Neighbor Anika Singh Lemar said she shares concerns about the paving, along with more fundamental issues: “I don’t like to come out against things people are spending their time doing, but I do have real concerns that this doesn’t really reflect Wooster Square in 2021. We continue to be a city of immigrants, but we are increasingly Latinx, and so far it seems we haven’t made space for them.”
Iovanne parried that the charge of the city in the Request For Proposals was to replace the Columbus statue with a design that celebrates the Italian American heritage story. “We feel very strongly about telling our story. There is plenty of room for others to tell their story.”
The artist, Mark Massaro, was in attendance. He asserted his aim initially had been to “go abstract,” but then he worried if it would be relatable.

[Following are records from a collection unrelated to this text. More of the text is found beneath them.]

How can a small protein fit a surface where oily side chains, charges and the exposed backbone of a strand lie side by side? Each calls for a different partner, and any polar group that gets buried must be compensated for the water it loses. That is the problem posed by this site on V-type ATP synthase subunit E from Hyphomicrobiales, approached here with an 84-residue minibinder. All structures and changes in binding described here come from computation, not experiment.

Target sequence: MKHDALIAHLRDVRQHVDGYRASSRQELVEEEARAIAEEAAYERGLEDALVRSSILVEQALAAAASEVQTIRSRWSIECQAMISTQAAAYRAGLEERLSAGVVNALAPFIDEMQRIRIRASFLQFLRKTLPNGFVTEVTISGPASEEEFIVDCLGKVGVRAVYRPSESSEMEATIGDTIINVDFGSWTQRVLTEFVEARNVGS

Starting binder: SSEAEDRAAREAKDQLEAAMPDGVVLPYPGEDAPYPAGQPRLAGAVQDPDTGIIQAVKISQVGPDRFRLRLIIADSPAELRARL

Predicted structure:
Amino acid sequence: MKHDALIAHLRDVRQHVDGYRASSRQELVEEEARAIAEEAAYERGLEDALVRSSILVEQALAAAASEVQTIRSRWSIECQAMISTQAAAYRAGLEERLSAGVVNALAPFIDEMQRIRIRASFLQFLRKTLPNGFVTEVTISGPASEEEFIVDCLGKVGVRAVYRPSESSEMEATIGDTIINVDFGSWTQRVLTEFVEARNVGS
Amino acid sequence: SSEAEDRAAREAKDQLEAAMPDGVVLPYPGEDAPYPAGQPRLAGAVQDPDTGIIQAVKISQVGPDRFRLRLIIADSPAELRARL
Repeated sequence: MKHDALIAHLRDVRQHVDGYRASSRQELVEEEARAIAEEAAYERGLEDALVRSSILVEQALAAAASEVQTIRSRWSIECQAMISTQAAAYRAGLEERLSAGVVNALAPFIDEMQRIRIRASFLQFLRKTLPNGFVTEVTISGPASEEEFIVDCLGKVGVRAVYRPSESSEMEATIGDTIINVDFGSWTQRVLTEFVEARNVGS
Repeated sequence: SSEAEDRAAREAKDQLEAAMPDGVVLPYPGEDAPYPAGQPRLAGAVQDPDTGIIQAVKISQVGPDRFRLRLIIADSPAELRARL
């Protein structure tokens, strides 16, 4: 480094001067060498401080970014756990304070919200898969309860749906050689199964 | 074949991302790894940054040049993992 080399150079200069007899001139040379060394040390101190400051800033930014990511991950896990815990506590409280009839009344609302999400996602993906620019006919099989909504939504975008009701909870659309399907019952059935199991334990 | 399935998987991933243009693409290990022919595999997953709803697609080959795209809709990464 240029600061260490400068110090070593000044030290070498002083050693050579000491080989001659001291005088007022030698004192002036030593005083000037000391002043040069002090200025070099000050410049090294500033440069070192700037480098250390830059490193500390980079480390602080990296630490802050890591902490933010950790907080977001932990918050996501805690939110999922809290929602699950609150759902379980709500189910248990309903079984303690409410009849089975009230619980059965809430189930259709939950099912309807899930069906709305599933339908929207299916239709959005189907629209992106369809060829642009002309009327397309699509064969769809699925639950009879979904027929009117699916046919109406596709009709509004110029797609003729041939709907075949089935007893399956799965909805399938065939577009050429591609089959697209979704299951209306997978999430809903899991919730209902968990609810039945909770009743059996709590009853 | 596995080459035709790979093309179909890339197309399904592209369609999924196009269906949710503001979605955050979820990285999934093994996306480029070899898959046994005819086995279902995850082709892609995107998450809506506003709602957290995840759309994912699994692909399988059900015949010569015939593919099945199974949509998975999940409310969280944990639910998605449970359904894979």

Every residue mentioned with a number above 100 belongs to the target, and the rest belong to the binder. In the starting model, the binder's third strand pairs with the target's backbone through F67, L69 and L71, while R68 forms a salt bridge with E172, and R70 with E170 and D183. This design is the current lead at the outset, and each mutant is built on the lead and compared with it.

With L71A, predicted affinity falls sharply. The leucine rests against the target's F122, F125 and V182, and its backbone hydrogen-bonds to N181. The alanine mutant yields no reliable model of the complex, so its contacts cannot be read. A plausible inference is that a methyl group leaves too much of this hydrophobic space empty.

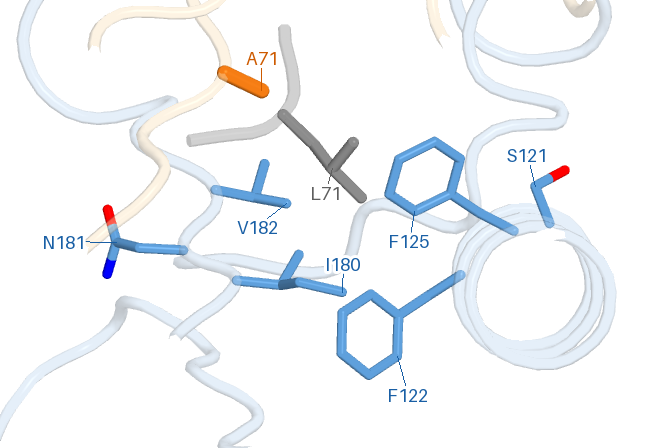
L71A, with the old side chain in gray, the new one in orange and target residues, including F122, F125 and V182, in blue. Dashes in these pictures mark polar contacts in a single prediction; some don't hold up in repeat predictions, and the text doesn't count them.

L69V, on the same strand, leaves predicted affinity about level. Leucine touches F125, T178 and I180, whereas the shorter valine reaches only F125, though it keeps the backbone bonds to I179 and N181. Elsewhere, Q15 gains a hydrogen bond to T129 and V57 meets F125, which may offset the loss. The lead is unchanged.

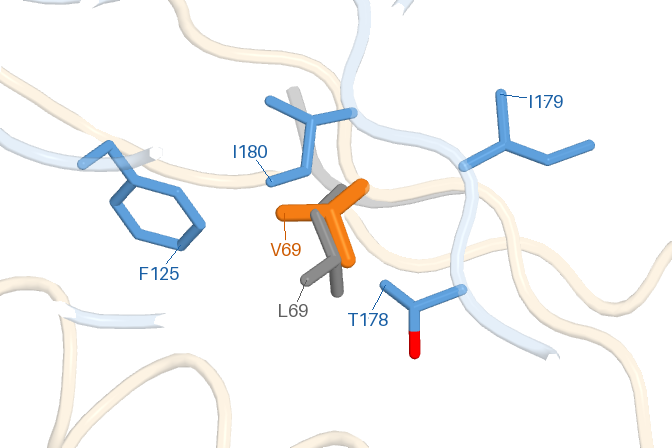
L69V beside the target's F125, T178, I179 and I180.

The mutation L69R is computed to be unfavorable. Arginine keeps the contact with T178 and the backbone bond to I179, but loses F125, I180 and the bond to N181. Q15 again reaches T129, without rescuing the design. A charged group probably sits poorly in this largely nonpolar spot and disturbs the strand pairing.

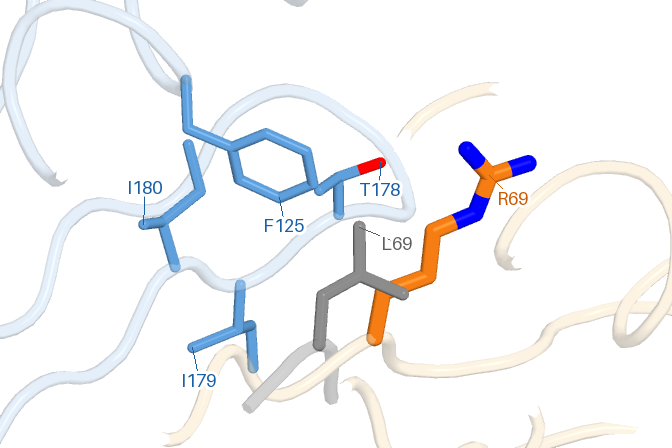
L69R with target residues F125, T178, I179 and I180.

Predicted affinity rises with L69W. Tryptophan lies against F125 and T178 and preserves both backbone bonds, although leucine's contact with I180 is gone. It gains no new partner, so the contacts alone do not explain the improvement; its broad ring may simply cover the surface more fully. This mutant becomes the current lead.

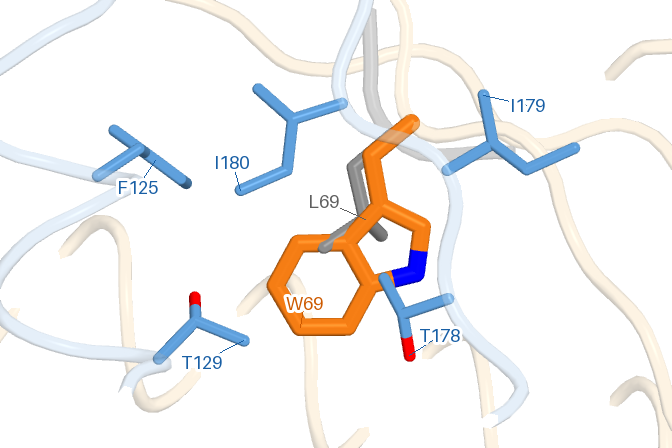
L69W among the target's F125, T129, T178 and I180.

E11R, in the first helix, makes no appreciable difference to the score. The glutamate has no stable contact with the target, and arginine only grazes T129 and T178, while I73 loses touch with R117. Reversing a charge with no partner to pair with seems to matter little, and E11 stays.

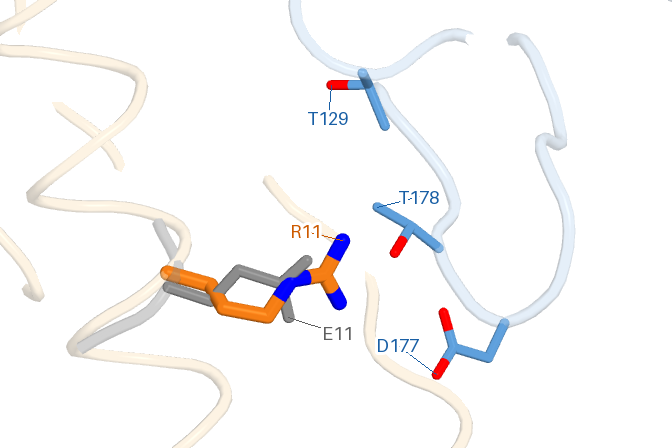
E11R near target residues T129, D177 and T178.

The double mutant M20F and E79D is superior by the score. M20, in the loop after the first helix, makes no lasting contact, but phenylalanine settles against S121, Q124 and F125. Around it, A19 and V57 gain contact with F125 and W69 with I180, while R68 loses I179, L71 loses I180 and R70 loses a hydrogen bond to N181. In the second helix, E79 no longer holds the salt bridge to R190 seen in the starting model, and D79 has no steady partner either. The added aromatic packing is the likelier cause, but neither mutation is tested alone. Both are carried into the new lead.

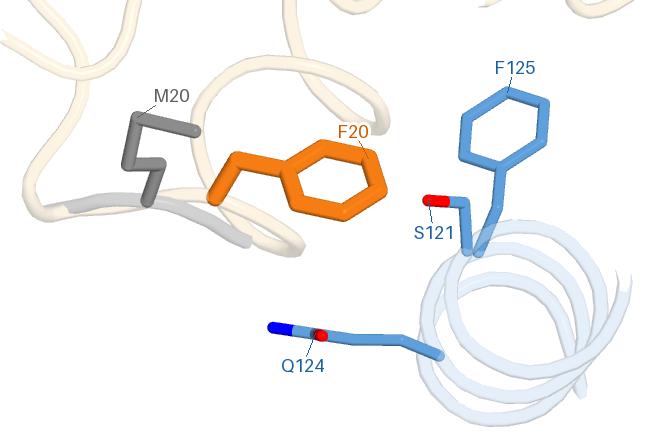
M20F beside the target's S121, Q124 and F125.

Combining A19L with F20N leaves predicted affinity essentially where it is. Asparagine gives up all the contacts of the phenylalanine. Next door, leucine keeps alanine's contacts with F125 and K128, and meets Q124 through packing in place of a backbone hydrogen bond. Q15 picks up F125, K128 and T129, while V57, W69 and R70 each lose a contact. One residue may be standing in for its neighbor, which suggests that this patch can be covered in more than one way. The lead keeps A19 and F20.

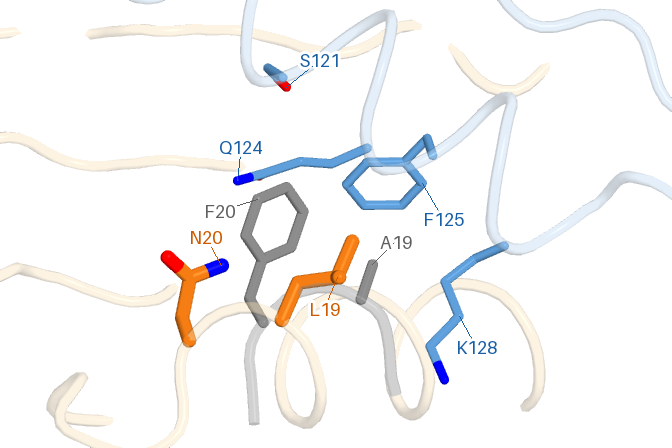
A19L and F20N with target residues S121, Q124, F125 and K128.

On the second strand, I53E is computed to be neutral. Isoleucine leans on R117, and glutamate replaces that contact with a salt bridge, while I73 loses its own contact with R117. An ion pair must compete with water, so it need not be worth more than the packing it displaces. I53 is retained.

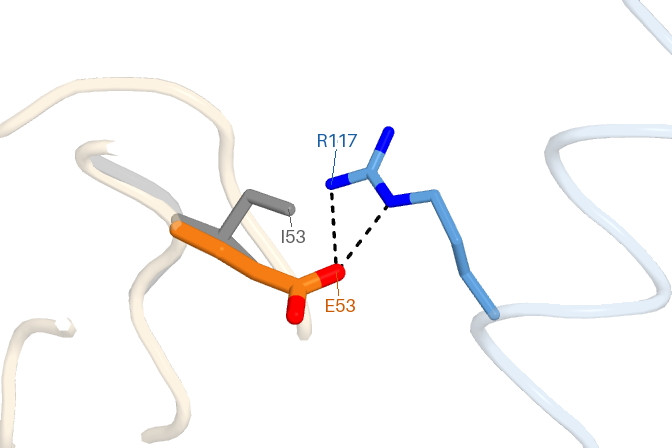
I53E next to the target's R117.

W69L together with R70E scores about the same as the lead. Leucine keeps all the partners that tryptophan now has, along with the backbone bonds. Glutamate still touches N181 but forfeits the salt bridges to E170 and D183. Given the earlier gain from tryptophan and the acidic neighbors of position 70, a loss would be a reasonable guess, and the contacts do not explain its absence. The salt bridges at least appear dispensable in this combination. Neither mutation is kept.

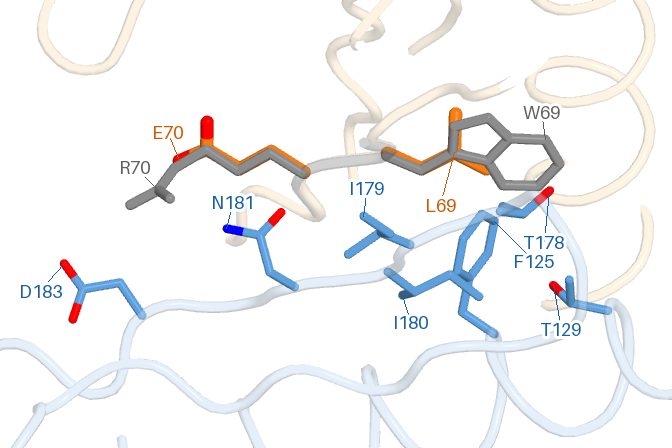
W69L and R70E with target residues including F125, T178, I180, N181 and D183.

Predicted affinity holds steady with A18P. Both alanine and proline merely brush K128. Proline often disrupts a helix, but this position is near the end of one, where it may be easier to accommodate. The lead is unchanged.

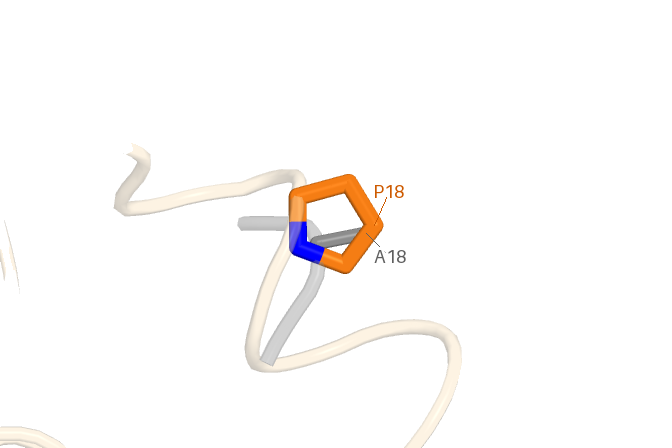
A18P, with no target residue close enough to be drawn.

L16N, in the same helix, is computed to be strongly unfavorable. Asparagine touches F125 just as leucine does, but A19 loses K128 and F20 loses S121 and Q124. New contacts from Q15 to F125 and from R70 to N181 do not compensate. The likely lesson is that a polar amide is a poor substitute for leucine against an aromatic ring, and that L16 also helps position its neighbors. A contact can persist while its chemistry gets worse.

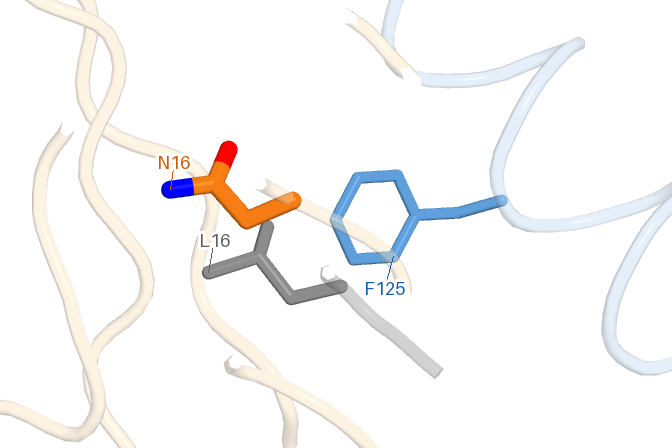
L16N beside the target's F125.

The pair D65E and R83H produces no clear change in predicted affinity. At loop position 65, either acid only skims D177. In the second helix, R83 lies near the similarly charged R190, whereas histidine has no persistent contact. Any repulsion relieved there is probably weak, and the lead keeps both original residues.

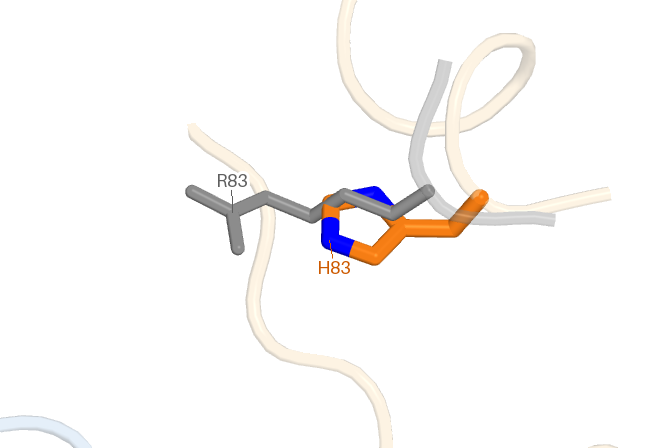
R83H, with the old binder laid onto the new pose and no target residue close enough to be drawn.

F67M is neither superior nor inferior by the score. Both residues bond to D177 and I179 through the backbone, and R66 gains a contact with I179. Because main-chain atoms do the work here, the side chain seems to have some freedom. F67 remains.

“Is it sentimental? Yes, it most certainly is,” he said. However, in the bronze figural group, which he ultimately decided was the direction to go, the aim was “to encompass a lot more people and their backgrounds.”
Alex Werrell — who, like Farwell, had been among a handful who had also attended the HDC hearing — offered a withering critique: “I think it’s a shame and surprising that nobody at HDC brought up the size of this monument. On a basic level it doesn’t meet ‘form and dimension’ requirements. I agree with Anika and other comments that maybe the mayor was a little misguided in the charge he gave the committee, but maybe it’s too late to tilt at that windmill.”

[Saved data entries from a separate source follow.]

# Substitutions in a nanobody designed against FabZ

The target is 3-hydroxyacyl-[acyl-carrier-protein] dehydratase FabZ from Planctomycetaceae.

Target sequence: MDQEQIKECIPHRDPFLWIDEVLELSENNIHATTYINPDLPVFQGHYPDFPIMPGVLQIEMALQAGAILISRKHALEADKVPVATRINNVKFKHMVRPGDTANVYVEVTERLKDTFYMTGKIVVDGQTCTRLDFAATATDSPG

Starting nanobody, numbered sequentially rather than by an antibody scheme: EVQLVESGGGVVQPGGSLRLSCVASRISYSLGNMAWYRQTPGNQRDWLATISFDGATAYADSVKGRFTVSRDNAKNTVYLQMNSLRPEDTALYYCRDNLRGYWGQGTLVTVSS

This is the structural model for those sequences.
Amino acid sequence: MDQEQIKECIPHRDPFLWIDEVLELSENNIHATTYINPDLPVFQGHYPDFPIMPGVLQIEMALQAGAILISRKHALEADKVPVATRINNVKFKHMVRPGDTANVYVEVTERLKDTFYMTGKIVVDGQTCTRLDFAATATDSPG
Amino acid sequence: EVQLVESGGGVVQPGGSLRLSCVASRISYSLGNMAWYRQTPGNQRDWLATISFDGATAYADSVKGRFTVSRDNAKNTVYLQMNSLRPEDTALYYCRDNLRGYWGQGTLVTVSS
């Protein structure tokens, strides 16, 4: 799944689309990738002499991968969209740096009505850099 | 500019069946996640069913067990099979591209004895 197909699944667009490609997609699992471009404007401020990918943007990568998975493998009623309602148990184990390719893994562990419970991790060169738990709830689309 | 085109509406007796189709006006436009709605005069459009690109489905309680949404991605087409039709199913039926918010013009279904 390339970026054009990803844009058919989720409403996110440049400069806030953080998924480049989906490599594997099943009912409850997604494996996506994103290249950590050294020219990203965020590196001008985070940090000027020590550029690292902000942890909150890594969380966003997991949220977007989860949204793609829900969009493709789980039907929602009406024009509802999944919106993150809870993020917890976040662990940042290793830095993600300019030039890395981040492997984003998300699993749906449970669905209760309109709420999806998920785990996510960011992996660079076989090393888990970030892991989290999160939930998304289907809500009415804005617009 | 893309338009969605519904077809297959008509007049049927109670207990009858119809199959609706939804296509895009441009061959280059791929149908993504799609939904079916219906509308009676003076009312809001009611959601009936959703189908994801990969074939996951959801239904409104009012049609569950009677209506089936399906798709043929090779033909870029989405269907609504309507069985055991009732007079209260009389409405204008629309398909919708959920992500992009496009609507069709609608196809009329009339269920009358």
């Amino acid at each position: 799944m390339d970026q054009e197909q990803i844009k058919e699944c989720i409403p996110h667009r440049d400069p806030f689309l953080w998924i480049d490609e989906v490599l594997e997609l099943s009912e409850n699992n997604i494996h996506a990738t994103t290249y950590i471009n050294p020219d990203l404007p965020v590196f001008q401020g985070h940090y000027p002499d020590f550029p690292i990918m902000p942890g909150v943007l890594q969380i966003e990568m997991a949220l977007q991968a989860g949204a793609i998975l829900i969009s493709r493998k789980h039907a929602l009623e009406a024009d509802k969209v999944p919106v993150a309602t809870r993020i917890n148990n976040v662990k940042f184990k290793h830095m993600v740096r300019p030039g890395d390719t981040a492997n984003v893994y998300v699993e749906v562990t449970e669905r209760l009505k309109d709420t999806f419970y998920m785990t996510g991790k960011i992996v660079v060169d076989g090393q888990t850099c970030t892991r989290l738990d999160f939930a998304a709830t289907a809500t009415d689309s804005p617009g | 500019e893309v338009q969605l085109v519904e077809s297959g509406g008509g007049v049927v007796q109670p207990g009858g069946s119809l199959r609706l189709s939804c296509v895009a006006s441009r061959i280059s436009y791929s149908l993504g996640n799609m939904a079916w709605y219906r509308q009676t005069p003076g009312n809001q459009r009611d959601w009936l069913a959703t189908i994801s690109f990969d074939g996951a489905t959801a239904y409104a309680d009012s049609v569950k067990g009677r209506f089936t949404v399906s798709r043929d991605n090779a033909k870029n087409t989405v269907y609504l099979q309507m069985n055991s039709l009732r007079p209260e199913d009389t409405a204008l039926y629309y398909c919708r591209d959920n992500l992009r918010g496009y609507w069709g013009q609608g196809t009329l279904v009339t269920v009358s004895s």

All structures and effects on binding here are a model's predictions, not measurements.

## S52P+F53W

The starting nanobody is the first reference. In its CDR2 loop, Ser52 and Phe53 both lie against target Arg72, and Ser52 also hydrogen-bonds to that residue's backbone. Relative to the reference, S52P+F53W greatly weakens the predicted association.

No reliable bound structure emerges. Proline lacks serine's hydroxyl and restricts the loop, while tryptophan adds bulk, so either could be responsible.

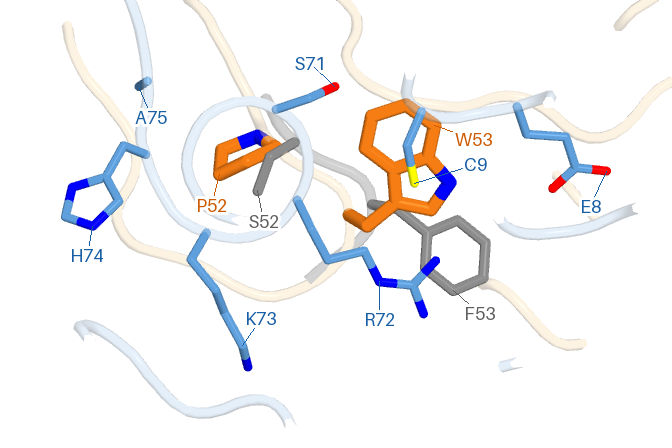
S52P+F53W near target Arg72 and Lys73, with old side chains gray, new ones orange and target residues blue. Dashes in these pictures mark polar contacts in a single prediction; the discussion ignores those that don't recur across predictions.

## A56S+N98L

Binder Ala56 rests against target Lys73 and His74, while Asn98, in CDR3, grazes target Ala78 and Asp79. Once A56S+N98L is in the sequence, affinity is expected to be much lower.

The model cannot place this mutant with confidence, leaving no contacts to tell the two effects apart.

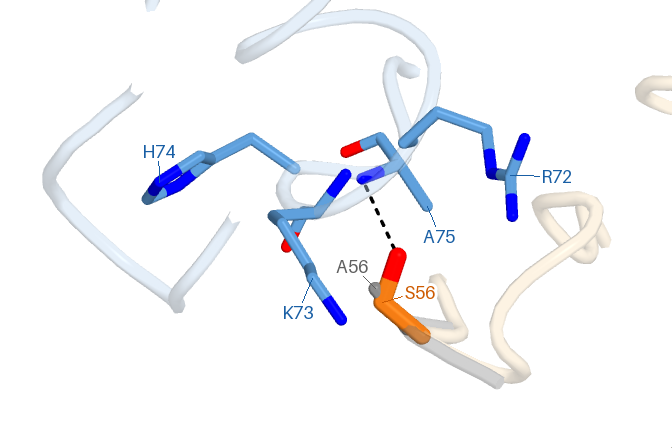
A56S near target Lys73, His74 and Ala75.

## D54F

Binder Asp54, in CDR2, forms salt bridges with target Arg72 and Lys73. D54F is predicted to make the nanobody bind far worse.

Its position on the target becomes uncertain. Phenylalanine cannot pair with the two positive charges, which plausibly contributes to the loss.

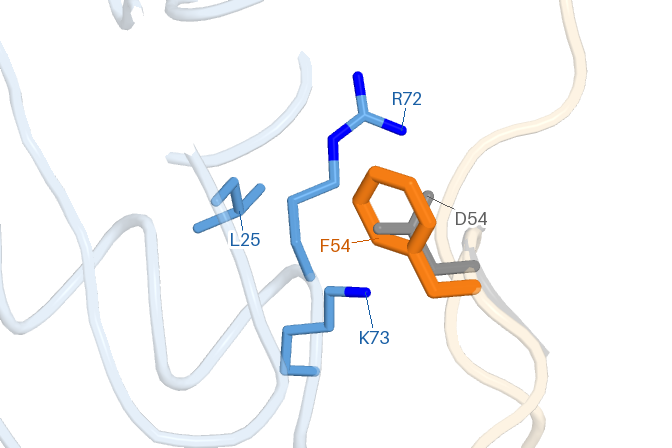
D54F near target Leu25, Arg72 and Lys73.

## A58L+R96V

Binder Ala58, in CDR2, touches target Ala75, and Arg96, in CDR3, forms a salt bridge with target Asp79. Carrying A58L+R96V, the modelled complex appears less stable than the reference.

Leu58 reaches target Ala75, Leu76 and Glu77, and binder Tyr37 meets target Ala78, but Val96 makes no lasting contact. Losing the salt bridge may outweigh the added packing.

He went on to register his “distaste not just for the green space eaten up but also for the statue itself, which doesn’t feel a good piece of public art. I apologize if this sounds personal, but it does not feel like a piece of art that addresses people in an even-handed way, it feels patronizing and saccharine. There are moving pieces of public art in our city but this is not one of them.”
Architect Linda Reeder echoed others’ remarks that the scale is too large. John Lindner, who said he has lived in Wooster Square only two years but already loves its diversity, added, “I worry that what we put up won’t just be caught in our little niche of time, so that people in the future will feel it meaningful as well.”
He supported the idea of addressing the green space issue by plunking a green oval in the center of the proposed plaza, having meandering gravel paths instead of the proposed fund-raising pavers, and moving the several historical plaque/marquees across the street in a sister site at Paul Russo Memorial Park.
“The diversity of the park and neighborhood definitely need to be thought about as the committee continues to do its work,” Lindner said.
Steve Hamm, who made a documentary about New Haven’s Italian-American community, offered a more minority positive take: “They spent a year and a half on this project, with a certain charge. They wanted to preserve a bit of the Italian American immigrant experience, and I frankly think the statue itself and the way they deal with the pedestal is very effective.”
Iovanne thanked the group for its comments, concerns, and criticisms.
“This is a process,” he said. “We feel strongly about the story we’re telling, but I do say it is not to downplay any other group. This is about inclusion, although there is no way to wrap our arms around everyone. We heard what you said, and we need to make some modifications. So we have asked for an extension with HDC. We’ll continue to engage moving forward.”